Prepare the dough and refrigerate for at least 30 minutes.
Heat a large, deep skillet over high medium-heat. Once hot add in butter (it should sizzle) and swirl the pan to coat with butter. Add in the apple slices, use a spatula to toss and coat. Cover and cook 2 to 3 minutes, stirring once halfway through.
Next add in lemon juice, vanilla, granulated sugar, cinnamon and salt. Stir to combine. Increase the heat to high, stirring often until the juices slightly thicken. About 1 to 2 minutes.
Immediately transfer the apple filling to a large, rimmed baking sheet. Spread out evenly and allow to cool.

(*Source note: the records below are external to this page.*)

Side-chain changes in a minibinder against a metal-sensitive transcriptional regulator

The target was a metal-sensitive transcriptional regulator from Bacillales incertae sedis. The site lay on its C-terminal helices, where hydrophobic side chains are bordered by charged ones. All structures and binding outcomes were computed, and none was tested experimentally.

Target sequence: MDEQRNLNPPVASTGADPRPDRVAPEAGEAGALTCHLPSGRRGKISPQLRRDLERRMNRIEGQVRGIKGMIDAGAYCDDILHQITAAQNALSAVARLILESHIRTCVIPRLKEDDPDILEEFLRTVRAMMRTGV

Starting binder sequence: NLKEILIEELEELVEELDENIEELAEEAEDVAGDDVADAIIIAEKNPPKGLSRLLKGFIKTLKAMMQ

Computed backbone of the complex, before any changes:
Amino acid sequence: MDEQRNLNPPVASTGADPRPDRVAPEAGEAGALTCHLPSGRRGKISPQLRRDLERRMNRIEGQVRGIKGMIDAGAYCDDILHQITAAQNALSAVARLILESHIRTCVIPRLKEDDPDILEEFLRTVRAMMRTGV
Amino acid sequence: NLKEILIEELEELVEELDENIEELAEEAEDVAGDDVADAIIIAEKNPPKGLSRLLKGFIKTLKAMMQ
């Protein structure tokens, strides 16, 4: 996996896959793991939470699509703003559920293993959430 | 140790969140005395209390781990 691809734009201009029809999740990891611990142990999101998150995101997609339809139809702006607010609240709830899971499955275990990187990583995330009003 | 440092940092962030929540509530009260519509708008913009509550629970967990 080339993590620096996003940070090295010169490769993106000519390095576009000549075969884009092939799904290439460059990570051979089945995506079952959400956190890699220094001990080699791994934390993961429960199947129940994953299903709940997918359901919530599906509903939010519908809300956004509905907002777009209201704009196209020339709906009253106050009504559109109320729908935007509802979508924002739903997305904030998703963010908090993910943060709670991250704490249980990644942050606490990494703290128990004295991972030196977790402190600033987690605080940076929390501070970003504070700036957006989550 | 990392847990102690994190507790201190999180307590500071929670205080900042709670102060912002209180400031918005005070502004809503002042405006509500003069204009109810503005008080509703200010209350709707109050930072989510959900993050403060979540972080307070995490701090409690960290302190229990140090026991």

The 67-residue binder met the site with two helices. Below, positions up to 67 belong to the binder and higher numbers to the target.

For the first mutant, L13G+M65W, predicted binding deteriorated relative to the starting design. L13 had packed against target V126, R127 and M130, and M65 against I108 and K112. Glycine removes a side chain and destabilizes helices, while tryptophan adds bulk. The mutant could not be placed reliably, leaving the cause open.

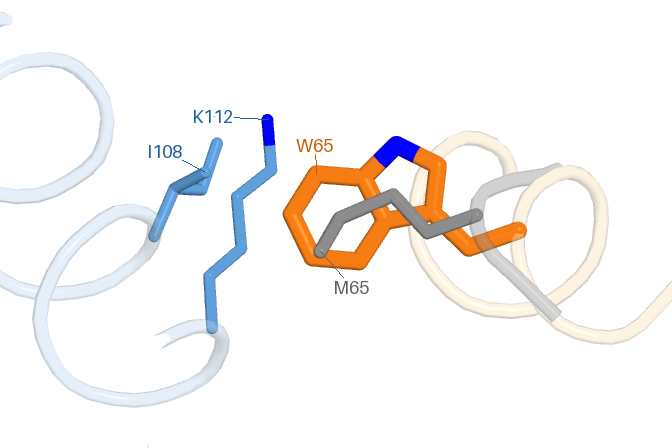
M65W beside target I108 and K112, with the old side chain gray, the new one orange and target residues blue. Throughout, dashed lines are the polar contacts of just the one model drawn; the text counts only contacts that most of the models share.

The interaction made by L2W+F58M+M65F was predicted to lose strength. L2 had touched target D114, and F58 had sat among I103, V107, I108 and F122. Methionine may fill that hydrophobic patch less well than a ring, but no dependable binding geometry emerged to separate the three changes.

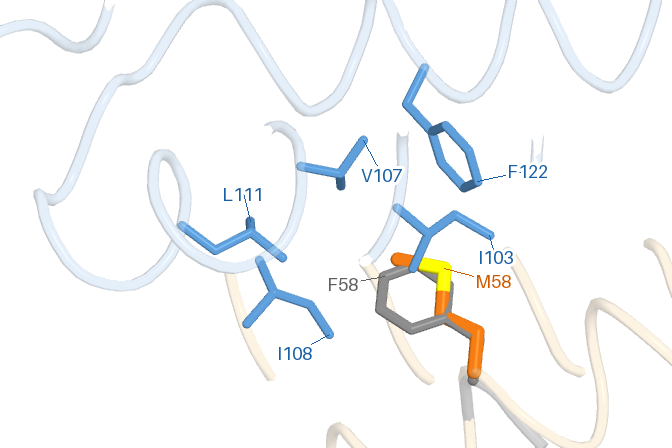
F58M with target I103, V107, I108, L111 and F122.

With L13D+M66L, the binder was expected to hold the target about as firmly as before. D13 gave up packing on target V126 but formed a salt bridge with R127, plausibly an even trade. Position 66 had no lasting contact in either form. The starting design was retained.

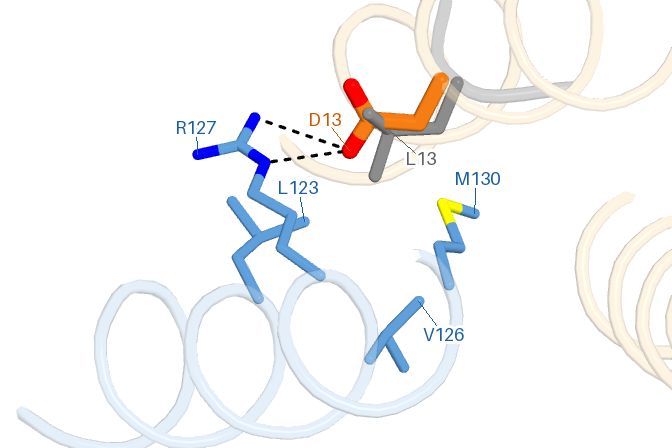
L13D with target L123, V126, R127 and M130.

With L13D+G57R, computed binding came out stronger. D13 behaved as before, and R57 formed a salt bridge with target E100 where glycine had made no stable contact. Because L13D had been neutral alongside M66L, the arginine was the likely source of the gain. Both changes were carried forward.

Meanwhile, on a floured surface, roll your pie crust out to roughly a 12 x 15 rectangle to fit a 9 x 13 x 1-inch jelly roll pan. Trim the over hang and fold the edges behind itself.
Chill the crust while preheating your oven to 400°.
Once your oven has preheated, pour the cooled apples into the chilled pie shell. Spread evenly with a spatula before scattering the oatmeal crumb topping over top.
Bake on the lowest rack of your preheated 400° oven for 20 minutes. Then reduce the oven temperature to 350°, rotate the pan and bake for 15 minutes. Rotate the pan once more and bake for an additional 15 minutes. Or until the filling is bubbling and the crum topping and crust is golden.
Remove and allow to cool before serving.
Serve drizzled with caramel sauce and scoops of vanilla ice cream.